Work. I m not even working right now. i lack motivation, drive and spirit.
I m in this state of mind again i thought i could never fall back too.
just everything upsets me.
So yes i should change something. just dont know what.
Friends. I barely see anybody theses days. what happened to me? I used to be the one around lots and lots of people. its not that i didnt have the chance to. Actually people keep askin me for appointments and i just dont get back to them.
i even dissappoint a lot of them cause i dont keep my promise of giving them a call or stuff. I just lack motivation for that too. if people wouldnt keep pushing me to go out i probably wouldnt at all.
I m still waiting on my prof to correct my papers and slowly time is running out, cause i have to hand them in by the 29th, which yes it is in 2 weeks. so i talked to him 2 day ago and they still werent done.
weight, i weigh as much as i have never in my life before...aaaaaahhhhhh
injuries. i m in severe pain all the time. Recently my heart started hurting too. I dont know if its a serious of heart attacks or something, but its really like someone is jumping on my chest all the time.

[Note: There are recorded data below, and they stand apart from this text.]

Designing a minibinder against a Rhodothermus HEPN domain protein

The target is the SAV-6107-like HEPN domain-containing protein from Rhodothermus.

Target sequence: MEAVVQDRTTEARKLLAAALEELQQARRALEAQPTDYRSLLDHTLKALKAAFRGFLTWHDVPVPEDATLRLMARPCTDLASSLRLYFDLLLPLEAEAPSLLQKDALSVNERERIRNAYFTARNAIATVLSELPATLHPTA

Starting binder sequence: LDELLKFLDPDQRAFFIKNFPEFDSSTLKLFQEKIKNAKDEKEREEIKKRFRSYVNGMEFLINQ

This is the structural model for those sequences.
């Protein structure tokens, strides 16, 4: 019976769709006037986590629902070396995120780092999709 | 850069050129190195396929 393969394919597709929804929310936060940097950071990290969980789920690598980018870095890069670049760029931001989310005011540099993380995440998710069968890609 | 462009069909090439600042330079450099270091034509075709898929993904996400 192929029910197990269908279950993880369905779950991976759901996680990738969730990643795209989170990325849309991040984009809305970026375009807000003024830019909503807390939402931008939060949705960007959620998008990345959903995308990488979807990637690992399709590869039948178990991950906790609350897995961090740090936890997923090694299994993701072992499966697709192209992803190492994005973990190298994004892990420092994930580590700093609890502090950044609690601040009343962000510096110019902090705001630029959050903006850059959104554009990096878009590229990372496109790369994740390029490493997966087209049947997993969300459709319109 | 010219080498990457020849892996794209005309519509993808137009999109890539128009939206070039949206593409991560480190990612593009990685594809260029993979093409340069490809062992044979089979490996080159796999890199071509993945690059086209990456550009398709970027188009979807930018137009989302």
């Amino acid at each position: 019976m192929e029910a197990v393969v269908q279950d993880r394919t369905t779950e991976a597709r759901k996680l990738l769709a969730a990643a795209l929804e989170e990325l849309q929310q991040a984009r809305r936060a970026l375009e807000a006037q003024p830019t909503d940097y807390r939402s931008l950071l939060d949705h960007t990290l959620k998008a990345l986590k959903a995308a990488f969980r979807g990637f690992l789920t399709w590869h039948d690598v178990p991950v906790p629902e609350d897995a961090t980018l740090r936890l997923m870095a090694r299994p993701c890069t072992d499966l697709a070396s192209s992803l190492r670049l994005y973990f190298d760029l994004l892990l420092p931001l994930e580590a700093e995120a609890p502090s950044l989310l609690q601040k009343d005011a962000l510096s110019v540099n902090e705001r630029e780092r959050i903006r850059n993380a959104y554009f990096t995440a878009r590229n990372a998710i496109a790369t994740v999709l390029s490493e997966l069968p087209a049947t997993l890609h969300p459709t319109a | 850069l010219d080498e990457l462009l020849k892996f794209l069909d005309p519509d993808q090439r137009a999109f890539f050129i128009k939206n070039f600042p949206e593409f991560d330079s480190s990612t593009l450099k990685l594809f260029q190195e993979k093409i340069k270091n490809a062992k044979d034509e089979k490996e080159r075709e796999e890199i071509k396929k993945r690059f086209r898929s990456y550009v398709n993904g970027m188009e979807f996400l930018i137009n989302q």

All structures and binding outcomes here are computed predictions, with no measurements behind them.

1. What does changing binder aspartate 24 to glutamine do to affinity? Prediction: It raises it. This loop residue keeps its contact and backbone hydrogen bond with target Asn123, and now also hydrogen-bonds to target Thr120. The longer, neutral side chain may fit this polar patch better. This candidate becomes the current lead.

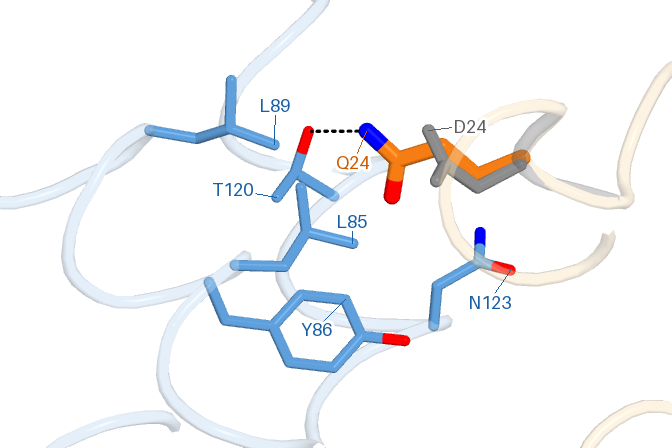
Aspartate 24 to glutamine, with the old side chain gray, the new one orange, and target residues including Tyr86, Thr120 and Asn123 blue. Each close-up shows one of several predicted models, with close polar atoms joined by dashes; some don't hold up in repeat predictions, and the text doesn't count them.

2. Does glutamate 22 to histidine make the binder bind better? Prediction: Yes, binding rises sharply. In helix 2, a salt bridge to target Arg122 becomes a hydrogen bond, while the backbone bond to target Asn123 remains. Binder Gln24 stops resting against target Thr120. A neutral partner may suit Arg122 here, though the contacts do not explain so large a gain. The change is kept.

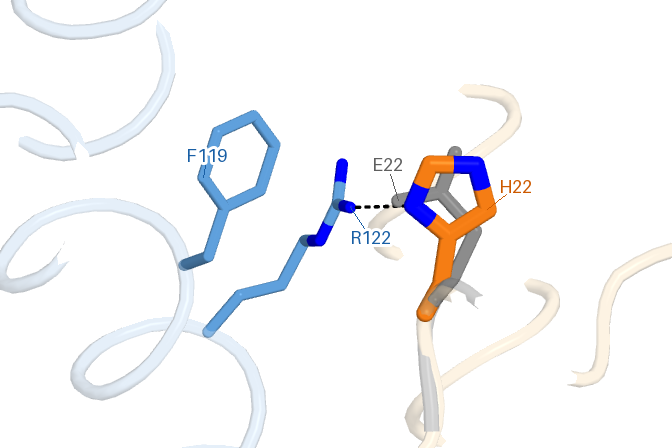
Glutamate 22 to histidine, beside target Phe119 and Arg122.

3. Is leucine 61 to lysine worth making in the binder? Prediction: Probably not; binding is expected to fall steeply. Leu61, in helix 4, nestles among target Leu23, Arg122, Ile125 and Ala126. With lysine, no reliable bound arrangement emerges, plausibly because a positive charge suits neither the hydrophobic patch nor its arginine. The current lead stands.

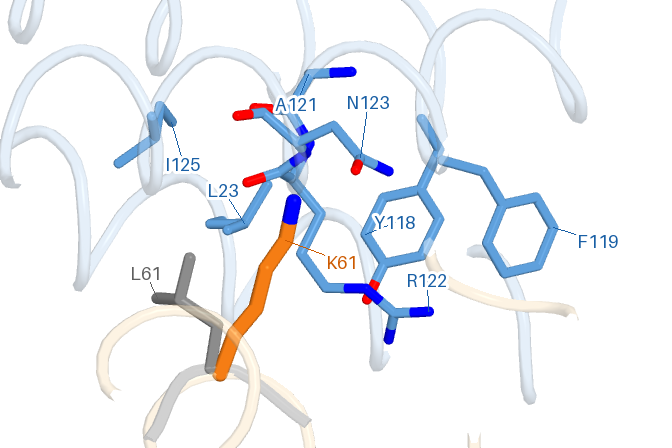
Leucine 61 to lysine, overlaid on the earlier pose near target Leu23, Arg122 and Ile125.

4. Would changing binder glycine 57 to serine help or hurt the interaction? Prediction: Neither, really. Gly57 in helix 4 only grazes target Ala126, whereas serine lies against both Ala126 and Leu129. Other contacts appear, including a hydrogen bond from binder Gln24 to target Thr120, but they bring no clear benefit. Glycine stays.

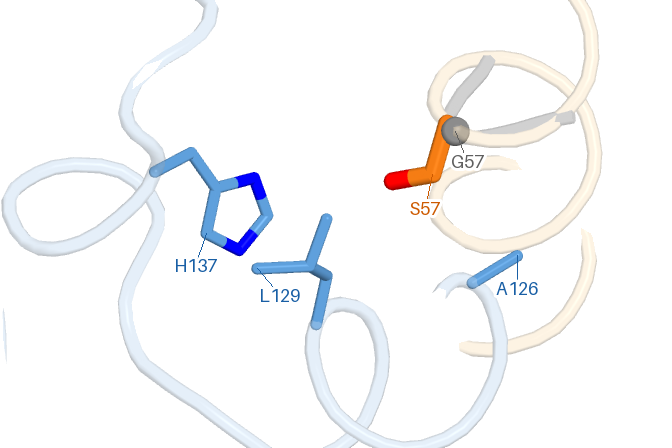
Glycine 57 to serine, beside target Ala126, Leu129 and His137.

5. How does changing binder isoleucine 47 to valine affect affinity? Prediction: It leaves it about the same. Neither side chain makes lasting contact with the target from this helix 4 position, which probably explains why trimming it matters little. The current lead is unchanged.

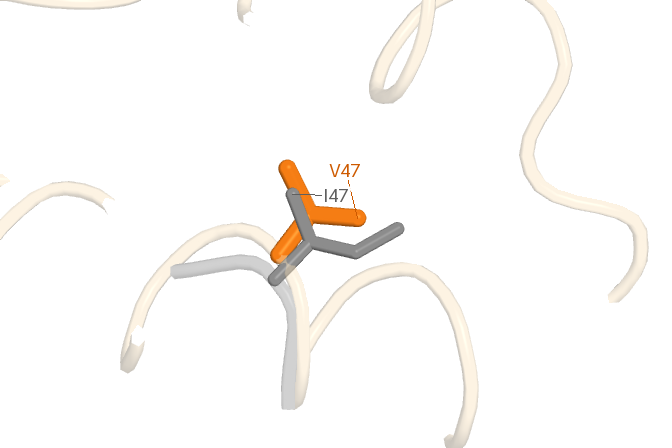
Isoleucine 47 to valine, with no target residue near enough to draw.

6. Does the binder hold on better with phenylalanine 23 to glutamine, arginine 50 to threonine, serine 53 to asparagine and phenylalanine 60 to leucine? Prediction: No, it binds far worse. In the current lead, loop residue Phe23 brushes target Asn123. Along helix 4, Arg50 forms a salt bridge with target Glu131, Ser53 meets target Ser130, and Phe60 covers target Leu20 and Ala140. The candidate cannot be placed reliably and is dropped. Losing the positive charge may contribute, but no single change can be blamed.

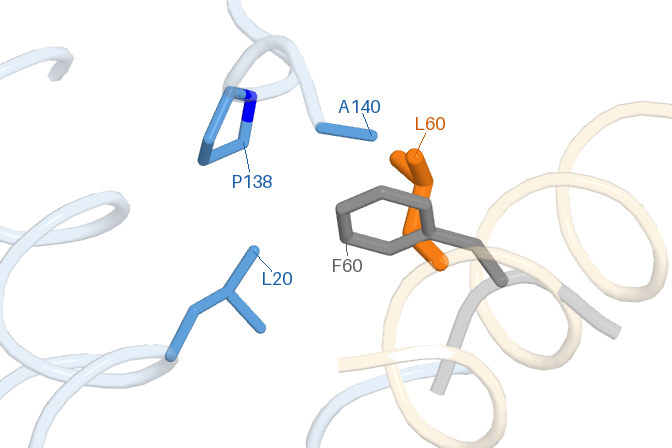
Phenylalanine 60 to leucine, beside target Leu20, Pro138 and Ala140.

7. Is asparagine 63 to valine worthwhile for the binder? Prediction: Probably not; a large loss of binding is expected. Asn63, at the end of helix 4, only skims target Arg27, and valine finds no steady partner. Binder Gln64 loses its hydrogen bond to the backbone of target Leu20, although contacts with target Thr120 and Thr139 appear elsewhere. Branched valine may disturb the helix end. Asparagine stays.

It feels like its harder to breath and like i have to throw up.
Work outlook for the future... None....awesome right.
Well see i m back to my old self, the one i didnt like at all. I m gonna become a lazy bum without a job and without a future.
yes i ll be 27 soon, still not graduated, still living at home, without a job and without any perspective, isnt that what you re living for?
all the efforts you put into life, it seems like all the ones i made were wasted.
I m cleaning up my room and all those memories come back and i m throwing stuff out, normally a sign of me letting go, but then again maybe its also throwing away my identity. I m trying to sell of some stuff. even my dad is suprised i m trying to sell those things, but i guess its time, time to become an ....hm..... become an adult? no thats not really it. i dont even know what i should become. I m just upset all the time. and lately I ve even stopped pretending im good. Well for most part i still do it. but more often than before i just let my guard down cause its too much of an effort to keep blocking things out.
I m upset, disappointed and devastated these days. I ve lost my hope and desire. My drive an maybe even my joy. And then I should be happy about all I have instead of whinning whats going wrong.
At least I ll get to see my gf, well hopefully. Actually she is supposed to be leaving Toronto, the place i wanna move to in 15 minutes. and i really hope she can make it, cause i think i could really need a lift of my spirits.
anyways...sorry for this rant...its probably one of the saddest blogs ever, but i just had to write what i m feeling right now.